- **RECORDS TO USE**
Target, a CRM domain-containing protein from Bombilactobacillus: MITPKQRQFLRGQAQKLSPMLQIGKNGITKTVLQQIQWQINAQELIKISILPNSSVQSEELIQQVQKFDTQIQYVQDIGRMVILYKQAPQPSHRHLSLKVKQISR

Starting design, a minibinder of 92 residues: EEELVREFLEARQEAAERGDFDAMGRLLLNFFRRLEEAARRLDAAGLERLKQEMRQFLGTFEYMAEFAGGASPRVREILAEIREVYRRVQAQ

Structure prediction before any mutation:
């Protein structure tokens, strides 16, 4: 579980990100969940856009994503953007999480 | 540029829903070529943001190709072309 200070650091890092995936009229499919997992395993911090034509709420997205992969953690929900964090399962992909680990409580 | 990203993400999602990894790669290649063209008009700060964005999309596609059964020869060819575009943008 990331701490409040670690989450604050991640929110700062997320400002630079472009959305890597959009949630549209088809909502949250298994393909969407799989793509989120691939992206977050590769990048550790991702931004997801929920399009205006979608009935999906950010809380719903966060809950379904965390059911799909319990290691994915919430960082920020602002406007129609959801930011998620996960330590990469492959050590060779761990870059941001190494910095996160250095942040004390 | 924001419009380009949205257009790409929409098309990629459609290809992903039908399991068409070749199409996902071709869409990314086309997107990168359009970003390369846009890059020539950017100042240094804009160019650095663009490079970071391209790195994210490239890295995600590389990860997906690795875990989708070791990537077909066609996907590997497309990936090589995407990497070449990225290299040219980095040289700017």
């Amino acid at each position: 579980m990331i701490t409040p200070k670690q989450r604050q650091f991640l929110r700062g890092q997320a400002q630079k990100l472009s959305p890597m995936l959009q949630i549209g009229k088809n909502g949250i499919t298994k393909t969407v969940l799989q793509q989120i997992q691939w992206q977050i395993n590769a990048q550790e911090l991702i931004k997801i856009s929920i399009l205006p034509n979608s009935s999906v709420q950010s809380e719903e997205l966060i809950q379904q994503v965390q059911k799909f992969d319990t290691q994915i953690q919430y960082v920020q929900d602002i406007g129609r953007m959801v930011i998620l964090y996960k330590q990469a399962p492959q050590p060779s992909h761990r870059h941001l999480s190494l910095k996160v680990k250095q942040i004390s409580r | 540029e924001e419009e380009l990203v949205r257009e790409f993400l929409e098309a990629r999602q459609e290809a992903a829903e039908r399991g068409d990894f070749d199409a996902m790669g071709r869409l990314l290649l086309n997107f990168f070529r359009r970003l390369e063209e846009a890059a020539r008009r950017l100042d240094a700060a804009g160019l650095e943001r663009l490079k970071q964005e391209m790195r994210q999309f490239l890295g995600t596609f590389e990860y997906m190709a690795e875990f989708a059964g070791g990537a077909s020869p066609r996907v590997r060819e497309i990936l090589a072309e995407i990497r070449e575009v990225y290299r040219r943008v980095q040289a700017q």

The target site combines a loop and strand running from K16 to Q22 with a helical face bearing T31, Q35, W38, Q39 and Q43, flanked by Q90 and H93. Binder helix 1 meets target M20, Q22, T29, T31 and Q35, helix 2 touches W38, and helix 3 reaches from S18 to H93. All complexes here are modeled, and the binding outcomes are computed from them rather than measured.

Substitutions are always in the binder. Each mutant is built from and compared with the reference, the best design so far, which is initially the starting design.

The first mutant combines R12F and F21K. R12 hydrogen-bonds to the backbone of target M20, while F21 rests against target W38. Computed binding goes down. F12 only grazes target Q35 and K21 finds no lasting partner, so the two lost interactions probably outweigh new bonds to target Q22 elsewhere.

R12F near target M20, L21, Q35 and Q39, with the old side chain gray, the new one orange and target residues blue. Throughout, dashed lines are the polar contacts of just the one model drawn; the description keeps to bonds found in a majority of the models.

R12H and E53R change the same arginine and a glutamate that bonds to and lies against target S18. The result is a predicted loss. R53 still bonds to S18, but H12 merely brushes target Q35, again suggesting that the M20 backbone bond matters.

- **TASK TO CARRY OUT**
Repeat exactly the lines above, starting with the first line of the records and finishing with the line holding "Structure prediction before". Add no other line.

- **ANSWER**
Target, a CRM domain-containing protein from Bombilactobacillus: MITPKQRQFLRGQAQKLSPMLQIGKNGITKTVLQQIQWQINAQELIKISILPNSSVQSEELIQQVQKFDTQIQYVQDIGRMVILYKQAPQPSHRHLSLKVKQISR

Starting design, a minibinder of 92 residues: EEELVREFLEARQEAAERGDFDAMGRLLLNFFRRLEEAARRLDAAGLERLKQEMRQFLGTFEYMAEFAGGASPRVREILAEIREVYRRVQAQ

Structure prediction before any mutation:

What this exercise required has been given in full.